Source data:
★ ★ ★ ★ ★

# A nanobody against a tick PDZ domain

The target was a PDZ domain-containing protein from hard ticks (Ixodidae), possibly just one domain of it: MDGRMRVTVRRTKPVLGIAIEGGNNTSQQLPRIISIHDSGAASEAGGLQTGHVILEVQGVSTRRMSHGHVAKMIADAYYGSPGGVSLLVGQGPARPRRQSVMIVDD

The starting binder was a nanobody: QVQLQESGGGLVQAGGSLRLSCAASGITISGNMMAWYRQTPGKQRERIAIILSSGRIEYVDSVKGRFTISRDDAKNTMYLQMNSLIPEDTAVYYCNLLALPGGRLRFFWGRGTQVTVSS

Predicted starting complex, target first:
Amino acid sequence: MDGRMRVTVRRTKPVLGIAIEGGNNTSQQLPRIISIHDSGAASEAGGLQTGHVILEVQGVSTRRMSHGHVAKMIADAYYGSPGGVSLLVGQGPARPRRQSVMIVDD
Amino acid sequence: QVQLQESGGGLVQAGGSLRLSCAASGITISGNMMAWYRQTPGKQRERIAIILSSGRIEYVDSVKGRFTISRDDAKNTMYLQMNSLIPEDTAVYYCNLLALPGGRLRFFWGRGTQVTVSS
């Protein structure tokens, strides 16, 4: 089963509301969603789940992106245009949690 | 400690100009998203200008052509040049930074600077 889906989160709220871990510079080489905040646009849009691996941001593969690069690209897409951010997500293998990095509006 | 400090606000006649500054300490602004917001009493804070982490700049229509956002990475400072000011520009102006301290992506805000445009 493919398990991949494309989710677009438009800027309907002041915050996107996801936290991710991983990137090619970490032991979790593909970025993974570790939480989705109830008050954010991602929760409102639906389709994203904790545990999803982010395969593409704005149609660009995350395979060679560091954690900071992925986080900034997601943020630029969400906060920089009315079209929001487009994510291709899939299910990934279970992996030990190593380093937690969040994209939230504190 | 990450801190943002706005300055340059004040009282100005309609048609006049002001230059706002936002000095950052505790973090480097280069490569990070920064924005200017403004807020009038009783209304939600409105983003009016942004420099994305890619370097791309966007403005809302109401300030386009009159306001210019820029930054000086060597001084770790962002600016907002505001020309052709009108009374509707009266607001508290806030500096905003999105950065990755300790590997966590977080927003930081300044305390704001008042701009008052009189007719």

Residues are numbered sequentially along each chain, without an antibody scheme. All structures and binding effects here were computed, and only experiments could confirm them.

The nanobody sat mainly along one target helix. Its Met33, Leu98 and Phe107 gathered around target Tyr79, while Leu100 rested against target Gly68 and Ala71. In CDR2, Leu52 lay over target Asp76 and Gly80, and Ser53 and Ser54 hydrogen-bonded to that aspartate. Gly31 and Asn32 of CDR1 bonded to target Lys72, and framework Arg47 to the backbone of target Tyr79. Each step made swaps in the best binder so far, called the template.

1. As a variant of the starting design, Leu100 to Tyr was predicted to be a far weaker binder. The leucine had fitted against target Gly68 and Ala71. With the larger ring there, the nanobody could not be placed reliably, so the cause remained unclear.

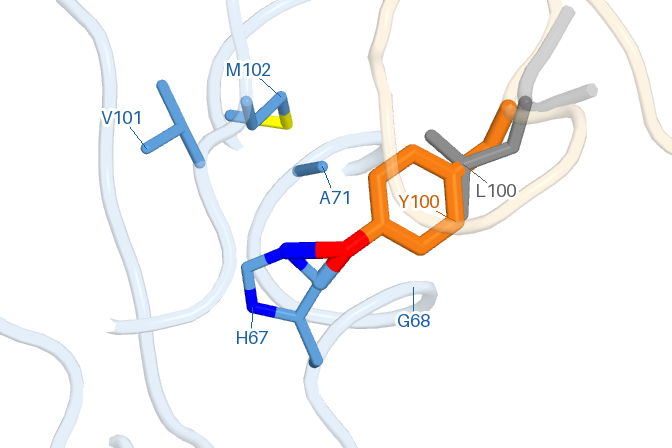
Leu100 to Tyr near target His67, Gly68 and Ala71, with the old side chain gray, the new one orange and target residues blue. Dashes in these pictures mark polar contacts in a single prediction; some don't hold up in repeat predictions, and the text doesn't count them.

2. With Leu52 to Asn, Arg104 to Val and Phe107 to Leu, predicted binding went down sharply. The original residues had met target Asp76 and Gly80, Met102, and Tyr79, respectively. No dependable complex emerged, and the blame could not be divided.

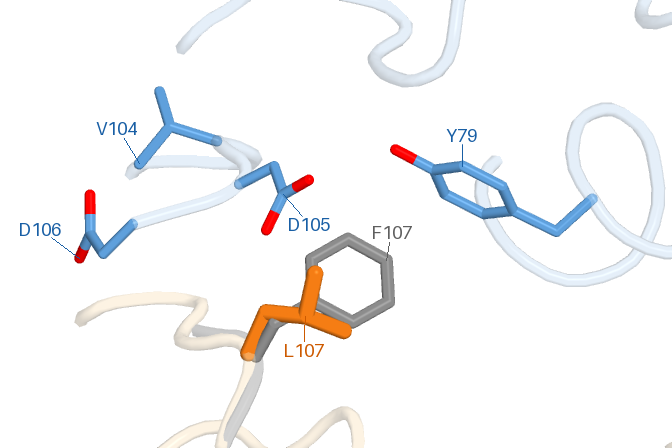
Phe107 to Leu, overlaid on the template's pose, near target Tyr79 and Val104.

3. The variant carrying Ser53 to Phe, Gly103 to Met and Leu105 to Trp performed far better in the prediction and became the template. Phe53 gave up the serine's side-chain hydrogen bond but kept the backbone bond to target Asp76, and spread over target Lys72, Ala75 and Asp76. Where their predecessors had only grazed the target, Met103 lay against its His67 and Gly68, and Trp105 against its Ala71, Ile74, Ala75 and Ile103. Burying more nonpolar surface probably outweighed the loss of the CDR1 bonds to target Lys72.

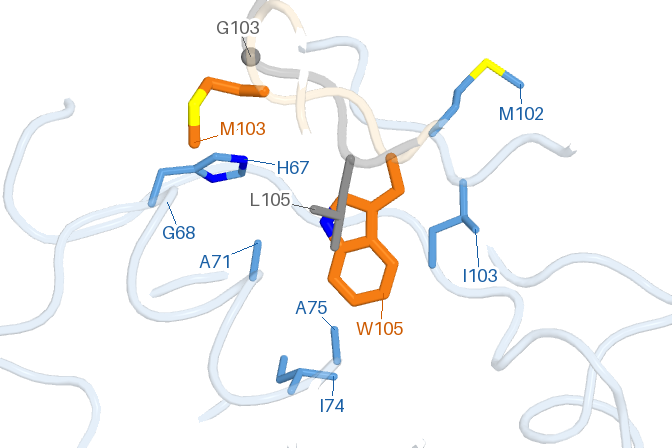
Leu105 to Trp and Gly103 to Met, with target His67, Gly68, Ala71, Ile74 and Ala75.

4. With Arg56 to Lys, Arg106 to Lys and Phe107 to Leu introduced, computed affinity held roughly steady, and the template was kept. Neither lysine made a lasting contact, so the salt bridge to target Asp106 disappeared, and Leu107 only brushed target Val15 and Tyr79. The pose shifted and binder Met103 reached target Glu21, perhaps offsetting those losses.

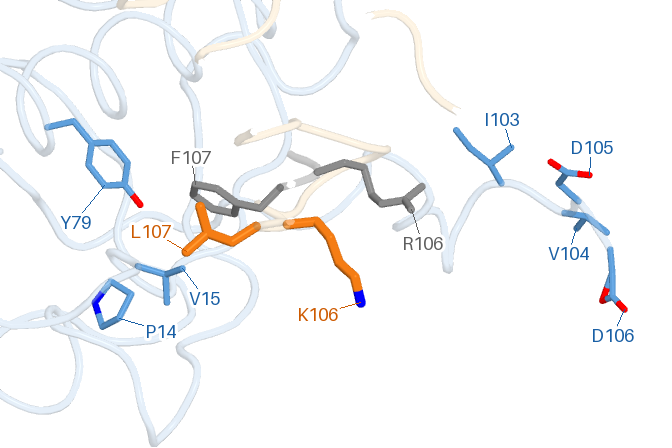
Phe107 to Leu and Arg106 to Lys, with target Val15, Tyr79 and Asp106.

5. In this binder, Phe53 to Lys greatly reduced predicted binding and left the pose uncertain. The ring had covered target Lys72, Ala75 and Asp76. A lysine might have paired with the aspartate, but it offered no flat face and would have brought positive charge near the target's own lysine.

★ ★ ★ ★ ★

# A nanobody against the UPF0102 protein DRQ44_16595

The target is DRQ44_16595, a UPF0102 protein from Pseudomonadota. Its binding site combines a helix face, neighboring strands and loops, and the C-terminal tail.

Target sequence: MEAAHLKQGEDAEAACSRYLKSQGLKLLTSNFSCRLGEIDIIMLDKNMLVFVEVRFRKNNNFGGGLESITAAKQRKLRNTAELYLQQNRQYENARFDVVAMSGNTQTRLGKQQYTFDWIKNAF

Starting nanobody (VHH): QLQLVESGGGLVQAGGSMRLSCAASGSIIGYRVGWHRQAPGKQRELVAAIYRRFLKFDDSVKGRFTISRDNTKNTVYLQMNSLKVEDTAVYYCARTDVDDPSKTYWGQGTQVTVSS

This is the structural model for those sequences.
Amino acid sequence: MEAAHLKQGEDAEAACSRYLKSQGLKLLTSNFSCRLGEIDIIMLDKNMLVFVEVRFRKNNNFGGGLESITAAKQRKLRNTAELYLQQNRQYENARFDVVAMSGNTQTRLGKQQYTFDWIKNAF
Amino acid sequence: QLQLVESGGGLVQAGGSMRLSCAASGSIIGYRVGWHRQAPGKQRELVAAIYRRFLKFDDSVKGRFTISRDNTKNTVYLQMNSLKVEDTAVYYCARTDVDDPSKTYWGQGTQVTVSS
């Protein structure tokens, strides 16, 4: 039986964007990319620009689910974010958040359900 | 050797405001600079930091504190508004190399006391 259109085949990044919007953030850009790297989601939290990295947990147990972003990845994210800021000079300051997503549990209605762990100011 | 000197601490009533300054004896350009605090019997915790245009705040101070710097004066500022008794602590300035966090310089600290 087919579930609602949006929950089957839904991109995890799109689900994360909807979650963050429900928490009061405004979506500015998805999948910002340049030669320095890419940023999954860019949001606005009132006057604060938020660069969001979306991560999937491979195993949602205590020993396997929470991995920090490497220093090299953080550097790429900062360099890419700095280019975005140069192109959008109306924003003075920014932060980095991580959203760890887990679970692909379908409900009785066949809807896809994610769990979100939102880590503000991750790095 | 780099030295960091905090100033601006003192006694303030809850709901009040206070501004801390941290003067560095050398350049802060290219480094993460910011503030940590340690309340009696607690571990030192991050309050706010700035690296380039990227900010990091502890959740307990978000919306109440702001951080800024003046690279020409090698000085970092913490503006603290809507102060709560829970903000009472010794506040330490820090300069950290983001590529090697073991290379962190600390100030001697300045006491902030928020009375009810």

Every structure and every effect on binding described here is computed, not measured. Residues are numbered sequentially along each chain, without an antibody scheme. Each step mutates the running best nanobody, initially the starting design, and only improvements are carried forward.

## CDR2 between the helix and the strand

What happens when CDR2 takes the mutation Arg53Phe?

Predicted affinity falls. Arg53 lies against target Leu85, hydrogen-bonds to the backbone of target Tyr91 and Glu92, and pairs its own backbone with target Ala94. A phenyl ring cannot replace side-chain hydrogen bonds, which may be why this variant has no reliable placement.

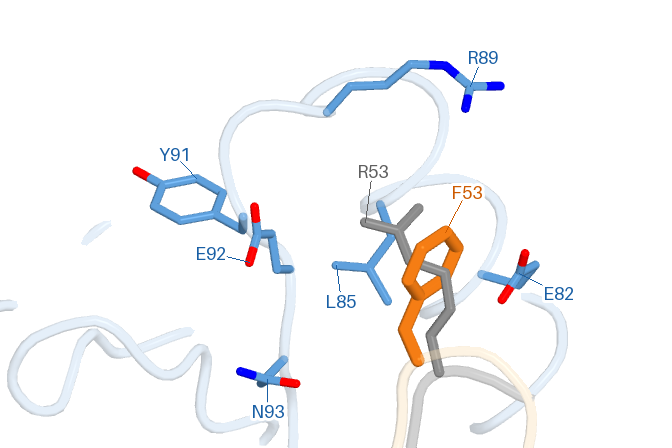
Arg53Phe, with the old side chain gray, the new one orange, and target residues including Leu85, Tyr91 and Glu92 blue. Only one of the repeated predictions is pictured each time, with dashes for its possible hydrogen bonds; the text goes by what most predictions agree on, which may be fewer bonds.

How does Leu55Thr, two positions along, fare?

★ ★ ★ ★ ★

#### Activity
Go to the line with "## CDR2 between the helix and the strand" in the entries above and repeat every line from there through the line with "What happens when", exactly and with no other text.

#### Exercise response
## CDR2 between the helix and the strand

What happens when CDR2 takes the mutation Arg53Phe?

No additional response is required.